↓

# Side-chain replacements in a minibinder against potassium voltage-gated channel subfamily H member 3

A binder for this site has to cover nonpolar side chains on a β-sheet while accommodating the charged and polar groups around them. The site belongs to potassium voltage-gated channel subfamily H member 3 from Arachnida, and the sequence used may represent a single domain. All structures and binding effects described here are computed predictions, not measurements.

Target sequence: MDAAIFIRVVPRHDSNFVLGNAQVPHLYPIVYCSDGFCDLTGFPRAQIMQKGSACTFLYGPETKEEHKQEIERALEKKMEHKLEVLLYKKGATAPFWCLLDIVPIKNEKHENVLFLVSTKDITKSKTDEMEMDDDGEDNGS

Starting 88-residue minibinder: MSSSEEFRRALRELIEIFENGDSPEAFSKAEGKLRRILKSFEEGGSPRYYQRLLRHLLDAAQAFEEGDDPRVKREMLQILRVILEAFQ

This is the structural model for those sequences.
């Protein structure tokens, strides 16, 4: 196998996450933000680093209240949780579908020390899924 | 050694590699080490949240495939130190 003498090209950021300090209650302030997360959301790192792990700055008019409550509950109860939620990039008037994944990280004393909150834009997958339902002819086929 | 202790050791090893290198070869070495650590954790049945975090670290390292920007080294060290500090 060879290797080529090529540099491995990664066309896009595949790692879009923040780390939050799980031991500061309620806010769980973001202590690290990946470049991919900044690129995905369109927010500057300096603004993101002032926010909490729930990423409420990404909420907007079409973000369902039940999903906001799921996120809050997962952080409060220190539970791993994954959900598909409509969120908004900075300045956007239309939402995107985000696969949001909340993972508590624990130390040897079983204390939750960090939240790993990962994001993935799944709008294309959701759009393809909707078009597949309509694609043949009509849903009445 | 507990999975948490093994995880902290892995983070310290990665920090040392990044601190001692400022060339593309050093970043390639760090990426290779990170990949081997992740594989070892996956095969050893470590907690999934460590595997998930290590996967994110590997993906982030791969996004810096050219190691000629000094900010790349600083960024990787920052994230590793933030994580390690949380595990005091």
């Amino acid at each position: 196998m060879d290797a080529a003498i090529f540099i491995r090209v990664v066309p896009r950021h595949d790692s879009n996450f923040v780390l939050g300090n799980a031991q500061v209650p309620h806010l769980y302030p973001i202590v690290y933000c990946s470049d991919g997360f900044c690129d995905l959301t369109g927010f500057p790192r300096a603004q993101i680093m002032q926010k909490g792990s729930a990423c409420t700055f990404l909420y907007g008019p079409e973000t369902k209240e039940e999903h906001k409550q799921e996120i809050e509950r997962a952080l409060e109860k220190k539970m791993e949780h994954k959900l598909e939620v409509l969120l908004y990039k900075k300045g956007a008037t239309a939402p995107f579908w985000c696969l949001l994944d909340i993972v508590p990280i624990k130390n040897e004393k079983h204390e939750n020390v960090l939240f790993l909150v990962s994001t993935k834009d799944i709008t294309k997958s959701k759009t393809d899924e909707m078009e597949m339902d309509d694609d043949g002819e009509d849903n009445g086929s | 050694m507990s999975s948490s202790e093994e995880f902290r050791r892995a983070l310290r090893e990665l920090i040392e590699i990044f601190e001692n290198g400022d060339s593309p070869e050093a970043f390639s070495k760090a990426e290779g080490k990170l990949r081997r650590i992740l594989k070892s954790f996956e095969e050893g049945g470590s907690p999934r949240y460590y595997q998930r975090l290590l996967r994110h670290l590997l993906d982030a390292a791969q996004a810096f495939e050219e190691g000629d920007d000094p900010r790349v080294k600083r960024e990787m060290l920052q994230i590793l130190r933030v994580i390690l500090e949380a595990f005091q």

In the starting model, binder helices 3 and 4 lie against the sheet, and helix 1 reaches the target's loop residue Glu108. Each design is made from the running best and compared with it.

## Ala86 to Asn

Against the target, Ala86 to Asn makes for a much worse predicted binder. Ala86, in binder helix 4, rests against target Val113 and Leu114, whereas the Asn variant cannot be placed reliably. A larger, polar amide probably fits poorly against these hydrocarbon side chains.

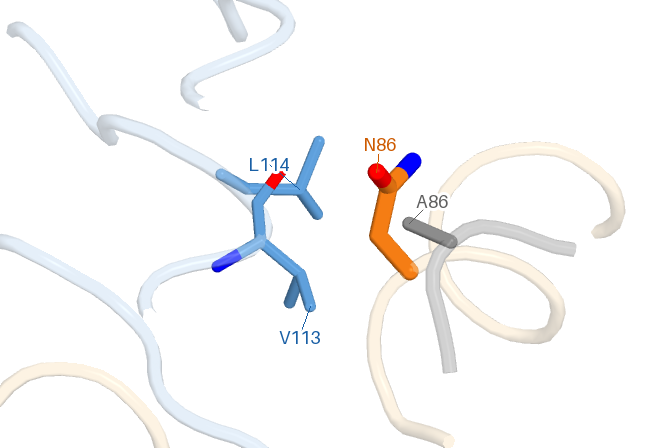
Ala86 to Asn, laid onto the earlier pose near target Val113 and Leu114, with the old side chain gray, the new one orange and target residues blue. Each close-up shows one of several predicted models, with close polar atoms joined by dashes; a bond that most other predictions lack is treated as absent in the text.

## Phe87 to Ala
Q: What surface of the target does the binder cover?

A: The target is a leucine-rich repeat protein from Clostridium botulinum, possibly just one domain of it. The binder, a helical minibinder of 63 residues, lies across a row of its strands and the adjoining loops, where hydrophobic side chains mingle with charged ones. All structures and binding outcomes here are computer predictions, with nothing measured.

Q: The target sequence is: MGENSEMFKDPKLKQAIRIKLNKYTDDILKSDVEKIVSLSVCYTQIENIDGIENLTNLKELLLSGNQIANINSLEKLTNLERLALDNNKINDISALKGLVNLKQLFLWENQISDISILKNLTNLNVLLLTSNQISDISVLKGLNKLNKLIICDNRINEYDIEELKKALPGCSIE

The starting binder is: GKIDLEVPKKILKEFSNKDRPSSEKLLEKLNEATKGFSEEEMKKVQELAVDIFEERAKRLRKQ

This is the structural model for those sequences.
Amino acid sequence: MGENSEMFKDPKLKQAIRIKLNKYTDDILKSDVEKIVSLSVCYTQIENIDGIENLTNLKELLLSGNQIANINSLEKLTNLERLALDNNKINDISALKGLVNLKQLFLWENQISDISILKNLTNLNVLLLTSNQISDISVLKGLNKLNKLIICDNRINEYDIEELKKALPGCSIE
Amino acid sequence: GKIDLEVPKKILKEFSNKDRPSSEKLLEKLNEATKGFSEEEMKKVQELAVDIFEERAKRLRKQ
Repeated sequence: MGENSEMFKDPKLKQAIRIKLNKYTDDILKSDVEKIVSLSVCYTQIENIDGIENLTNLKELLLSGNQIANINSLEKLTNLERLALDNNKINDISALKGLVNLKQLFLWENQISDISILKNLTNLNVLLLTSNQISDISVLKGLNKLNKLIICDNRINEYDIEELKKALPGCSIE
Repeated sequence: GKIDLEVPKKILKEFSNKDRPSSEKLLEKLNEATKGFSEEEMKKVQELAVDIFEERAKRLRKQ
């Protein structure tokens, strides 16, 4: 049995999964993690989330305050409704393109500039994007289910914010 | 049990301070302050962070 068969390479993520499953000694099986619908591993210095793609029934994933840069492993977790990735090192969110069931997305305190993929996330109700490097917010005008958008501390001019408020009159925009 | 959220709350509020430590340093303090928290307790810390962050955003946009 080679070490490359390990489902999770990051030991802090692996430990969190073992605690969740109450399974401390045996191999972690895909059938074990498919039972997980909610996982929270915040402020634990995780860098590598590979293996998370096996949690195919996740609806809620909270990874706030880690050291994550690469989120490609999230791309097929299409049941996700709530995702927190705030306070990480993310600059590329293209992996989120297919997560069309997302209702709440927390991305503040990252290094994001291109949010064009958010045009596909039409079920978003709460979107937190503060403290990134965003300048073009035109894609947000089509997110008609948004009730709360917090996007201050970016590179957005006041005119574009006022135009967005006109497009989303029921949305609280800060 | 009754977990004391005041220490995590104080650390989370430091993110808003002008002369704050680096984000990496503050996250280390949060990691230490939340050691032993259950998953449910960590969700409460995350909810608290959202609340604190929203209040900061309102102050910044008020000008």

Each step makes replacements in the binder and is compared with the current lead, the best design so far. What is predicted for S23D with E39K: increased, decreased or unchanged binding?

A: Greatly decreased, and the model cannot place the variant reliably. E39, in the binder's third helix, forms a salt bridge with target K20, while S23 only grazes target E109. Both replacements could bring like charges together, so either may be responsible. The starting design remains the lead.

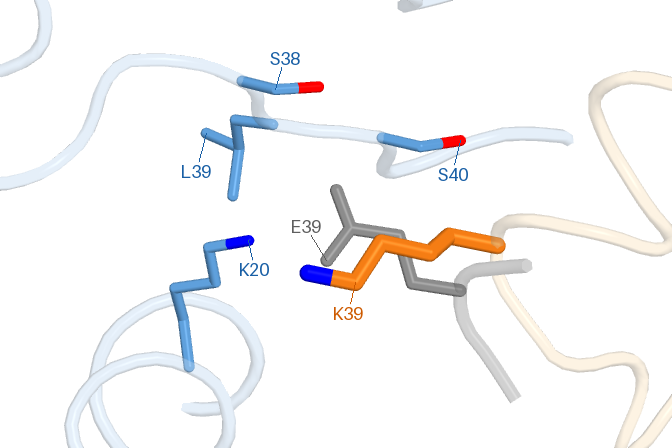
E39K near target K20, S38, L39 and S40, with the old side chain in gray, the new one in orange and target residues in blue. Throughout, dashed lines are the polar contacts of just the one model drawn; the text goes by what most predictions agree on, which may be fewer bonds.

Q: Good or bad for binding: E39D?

↑

** Exercise prompt **
Which lines of the data include "reliably"? Copy each of them.

** Problem solution **
Against the target, Ala86 to Asn makes for a much worse predicted binder. Ala86, in binder helix 4, rests against target Val113 and Leu114, whereas the Asn variant cannot be placed reliably. A larger, polar amide probably fits poorly against these hydrocarbon side chains.
A: Greatly decreased, and the model cannot place the variant reliably. E39, in the binder's third helix, forms a salt bridge with target K20, while S23 only grazes target E109. Both replacements could bring like charges together, so either may be responsible. The starting design remains the lead.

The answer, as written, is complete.